Dimensionality Reduction in spatio-temporal MaxEnt models and analysis of Retinal Ganglion Cell Spiking Activity in experiments
2016
Retinal spike response to stimuli is constrained, on one hand by short range correlations (receptive field overlap) and on the other hand by lateral connectivity (cells connectivity). This last effect is difficult to handle from
statistics because it requires to consider spatio-temporal correlations with a time delay long enough to take into account the time of propagation along synapses. Although MaxEnt model are useful to fit optimal model
(maximizing entropy) under the constraints of reproducing observed correlations, they do address spatio-temporal correlations in their classical form (Ising or higher order interactions but without time delay). Binning in
such models somewhat integrates propagation effects, but in an implicit form, and increasing binning severely bias data [1]. To resolve this issue we have considered spatio-temporal MaxEnt model formerly developed e.g.
by Vasquez et al. [2]. The price to pay, however is a huge set of parameters that must be fitted to experimental data to explain the observed spiking patterns statistics. There is no a priori knowledge of which parameters are
relevant and which ones are contributing to overfitting. We propose here a method of dimension reduction, i.e. a projection on a relevant subset of parameters, relying on the so-called Susceptibility matrix closely related to
the Fisher information. In contrast to standard methods in information geometry though, this matrix handle space and time correlations.

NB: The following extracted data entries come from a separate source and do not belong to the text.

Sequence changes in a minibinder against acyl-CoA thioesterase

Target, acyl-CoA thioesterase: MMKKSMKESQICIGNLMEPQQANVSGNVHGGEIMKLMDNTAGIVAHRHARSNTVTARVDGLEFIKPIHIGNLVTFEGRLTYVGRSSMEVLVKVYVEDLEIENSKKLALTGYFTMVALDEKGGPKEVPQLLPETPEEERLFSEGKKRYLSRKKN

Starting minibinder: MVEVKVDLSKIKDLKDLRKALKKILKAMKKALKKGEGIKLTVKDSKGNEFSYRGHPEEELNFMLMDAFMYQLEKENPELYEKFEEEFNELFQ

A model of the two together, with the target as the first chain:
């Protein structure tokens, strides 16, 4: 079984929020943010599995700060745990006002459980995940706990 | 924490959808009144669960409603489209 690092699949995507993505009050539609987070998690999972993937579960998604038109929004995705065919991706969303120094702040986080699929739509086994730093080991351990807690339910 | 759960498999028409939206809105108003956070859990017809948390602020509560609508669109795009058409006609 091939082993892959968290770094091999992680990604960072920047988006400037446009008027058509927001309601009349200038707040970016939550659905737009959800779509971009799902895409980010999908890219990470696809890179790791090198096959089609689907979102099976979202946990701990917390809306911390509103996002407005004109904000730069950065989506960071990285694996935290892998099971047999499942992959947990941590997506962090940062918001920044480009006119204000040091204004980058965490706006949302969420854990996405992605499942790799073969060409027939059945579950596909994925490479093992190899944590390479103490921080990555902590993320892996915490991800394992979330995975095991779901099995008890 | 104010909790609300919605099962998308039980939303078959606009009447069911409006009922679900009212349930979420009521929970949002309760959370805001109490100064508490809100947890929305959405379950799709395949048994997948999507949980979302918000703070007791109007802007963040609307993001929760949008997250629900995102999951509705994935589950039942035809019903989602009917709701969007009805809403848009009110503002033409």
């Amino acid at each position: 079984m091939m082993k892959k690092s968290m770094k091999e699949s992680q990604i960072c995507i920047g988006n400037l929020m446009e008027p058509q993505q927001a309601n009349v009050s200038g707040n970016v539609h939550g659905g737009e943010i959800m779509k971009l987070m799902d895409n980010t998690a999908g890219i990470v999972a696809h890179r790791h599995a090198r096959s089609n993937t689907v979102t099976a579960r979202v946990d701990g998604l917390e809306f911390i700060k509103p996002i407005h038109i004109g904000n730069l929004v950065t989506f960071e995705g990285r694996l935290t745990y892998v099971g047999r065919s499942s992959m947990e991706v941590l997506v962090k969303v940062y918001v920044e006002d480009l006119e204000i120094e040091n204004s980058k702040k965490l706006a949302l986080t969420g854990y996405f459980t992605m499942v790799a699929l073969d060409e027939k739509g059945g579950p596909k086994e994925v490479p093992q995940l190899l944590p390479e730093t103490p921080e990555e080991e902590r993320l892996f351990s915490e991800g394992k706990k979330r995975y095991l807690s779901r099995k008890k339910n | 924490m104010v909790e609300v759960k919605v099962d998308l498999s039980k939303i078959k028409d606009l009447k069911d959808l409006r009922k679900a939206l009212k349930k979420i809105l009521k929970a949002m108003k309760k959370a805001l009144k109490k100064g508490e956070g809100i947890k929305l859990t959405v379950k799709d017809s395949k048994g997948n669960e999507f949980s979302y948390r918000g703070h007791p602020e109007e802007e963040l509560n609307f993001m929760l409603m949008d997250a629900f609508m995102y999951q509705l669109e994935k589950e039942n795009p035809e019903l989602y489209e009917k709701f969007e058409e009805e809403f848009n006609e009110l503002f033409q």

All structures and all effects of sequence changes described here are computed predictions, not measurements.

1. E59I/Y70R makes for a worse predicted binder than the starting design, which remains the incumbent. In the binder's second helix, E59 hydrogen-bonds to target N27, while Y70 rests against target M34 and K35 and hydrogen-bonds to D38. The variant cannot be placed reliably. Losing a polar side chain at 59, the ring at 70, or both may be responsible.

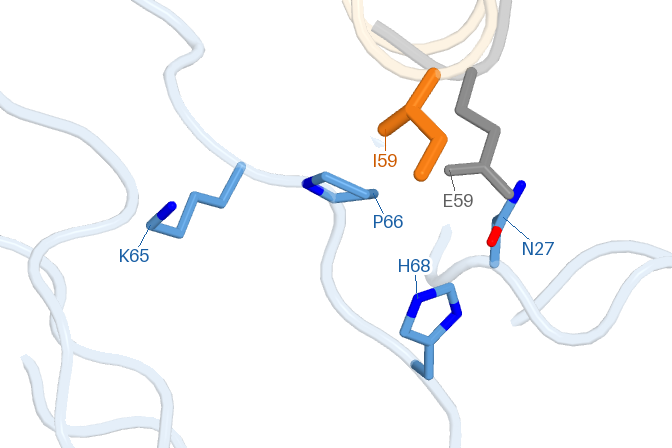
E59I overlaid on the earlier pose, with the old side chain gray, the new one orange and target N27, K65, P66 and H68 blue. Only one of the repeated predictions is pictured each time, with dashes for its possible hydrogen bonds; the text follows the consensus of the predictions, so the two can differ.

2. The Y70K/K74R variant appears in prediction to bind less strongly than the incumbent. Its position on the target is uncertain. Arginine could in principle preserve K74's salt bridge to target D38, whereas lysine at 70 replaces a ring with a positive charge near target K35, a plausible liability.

We have applied this method for retina data obtained in a diurnal rodent (Octodon degus, having 30% of cones photoreceptors) and a 252-MEA system. Three types of stimuli were used: spatio-temporal uniform light, white
noise and a natural movie. We show the role played by time-delayed pairwise interactions in the neural response to stimuli both for close and distant cells. Our conclusion is that, to explain the population spiking statistics
we need both short-distance interactions as well as long-distance interactions, meaning that the relevant functional correlations are mediated not only by common input (i.e. receptive field overlap, electrical coupling;
spillover) but also by long range connections.